Article 9 codifies the scope of zero-rated cross-border services, including research and development (R&D) services, design services, software services and technology transfers to overseas entities — provided these are "completely consumed overseas." The phrase "completely consumed overseas" remains subject to further clarification in subsequent guidance. Businesses engaged in cross-border services should ensure proper contract documentation, delivery location evidence and supporting materials to substantiate zero-rate eligibility.

Output VAT rules updated

Mixed sales clarification

Article 10 provides clearer criteria for determining "mixed sales," i.e., when a single transaction bundles components subject to different tax rates. If the components have a clear principal-ancillary relationship, the entire transaction is taxed at the principal component's rate. Recent administrative guidance applies this principle to express delivery services (6% rate) and electric vehicle (EV) charging/battery-swap services (13% rate as electricity sales).

Streamlined deemed taxable transactions

The VAT Law significantly narrows deemed taxable transactions to three scenarios:

  1. Self-produced or commissioned goods used for collective welfare or personal consumption
  2. Transfer of goods without consideration
  3. Transfer of intangible assets, real estate or financial products without consideration

Notably, services provided without consideration (e.g., interest-free loans, rent-free leases) and inter-branch transfers of goods are no longer explicitly listed as deemed taxable. Additionally, transfer of financial products without consideration is now included. Intercompany arrangements involving share transfers or equity swaps without consideration warrant careful review.

Input VAT management framework

Long-term assets: The RMB5m threshold

The Regulations introduce a significant change for input VAT credits on long-term assets (fixed assets, intangible assets and real estate).
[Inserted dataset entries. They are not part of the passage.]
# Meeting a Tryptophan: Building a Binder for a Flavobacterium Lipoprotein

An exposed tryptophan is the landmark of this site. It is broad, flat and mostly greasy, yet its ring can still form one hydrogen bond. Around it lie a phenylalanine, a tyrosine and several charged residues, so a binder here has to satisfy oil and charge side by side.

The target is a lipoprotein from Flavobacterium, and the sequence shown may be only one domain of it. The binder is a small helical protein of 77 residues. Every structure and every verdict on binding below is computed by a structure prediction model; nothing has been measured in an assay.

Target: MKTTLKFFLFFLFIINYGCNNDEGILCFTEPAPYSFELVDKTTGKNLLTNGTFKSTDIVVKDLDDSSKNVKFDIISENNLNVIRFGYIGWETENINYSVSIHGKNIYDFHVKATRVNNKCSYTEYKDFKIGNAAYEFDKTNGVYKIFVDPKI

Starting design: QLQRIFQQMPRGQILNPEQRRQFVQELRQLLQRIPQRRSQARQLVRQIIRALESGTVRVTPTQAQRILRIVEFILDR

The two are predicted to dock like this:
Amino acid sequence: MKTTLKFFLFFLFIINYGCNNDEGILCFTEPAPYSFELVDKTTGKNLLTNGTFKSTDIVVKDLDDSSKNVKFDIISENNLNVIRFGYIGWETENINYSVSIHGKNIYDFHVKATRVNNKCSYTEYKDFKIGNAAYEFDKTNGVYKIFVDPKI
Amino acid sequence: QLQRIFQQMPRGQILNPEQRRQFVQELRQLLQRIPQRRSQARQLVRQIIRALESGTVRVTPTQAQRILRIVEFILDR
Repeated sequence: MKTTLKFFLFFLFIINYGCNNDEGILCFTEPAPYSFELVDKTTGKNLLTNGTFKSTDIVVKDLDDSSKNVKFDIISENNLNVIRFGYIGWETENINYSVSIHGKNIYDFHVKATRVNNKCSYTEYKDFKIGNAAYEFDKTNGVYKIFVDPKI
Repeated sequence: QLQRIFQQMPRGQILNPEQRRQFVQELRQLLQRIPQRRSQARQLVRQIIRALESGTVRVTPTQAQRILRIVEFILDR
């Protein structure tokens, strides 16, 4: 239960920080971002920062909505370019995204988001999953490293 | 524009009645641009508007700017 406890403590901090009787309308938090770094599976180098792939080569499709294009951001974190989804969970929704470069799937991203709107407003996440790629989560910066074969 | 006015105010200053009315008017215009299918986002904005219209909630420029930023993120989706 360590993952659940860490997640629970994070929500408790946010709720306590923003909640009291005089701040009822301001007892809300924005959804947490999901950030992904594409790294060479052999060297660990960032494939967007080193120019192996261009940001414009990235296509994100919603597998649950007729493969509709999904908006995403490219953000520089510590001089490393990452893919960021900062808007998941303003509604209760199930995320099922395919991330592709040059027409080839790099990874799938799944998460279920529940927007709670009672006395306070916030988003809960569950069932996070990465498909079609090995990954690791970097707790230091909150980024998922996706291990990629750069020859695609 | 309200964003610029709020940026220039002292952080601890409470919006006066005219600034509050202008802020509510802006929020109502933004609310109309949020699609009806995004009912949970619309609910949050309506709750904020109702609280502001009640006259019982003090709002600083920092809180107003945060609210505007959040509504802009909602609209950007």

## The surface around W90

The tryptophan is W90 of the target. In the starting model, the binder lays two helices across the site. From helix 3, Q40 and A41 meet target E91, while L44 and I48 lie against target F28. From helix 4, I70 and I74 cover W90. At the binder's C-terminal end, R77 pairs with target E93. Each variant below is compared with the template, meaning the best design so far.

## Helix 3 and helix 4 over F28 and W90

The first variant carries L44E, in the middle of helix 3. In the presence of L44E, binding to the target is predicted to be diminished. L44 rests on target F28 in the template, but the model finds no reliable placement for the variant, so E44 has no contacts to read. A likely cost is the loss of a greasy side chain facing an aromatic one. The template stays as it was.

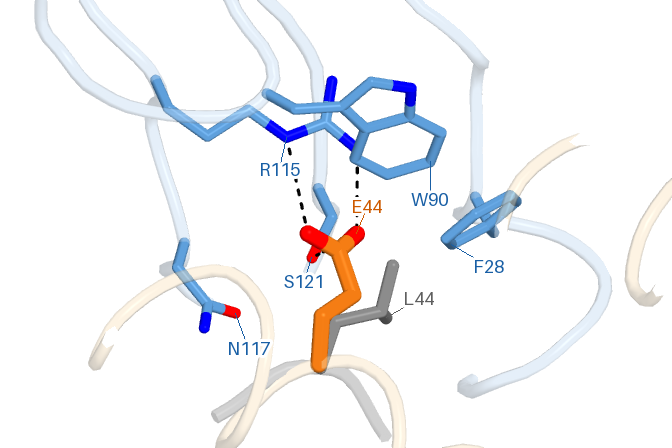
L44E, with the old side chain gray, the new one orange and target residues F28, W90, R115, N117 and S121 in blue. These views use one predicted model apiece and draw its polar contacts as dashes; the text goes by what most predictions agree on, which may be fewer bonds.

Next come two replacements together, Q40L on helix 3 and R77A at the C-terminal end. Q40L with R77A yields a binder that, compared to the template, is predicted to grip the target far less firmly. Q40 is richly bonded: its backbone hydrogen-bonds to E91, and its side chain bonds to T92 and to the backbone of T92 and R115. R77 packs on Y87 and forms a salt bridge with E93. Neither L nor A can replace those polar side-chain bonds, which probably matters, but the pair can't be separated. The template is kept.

Under the current rules, assets used for both taxable and exempt/simplified-method projects can claim full input VAT credit. The new framework requires:

  • Assets valued at 5 million Renminbi (RMB5m) or less: Full input VAT credit allowed, regardless of mixed use
  • Assets exceeding RMB5m with mixed use: Full input VAT credit upon acquisition, followed by annual adjustments over the asset's useful life to allocate nondeductible portions

This represents a fundamental shift from "full deduction" to "usage-based allocation" for high-value mixed-use assets. Detailed operational guidance, including adjustment calculation methods and transition rules, is expected in subsequent regulations.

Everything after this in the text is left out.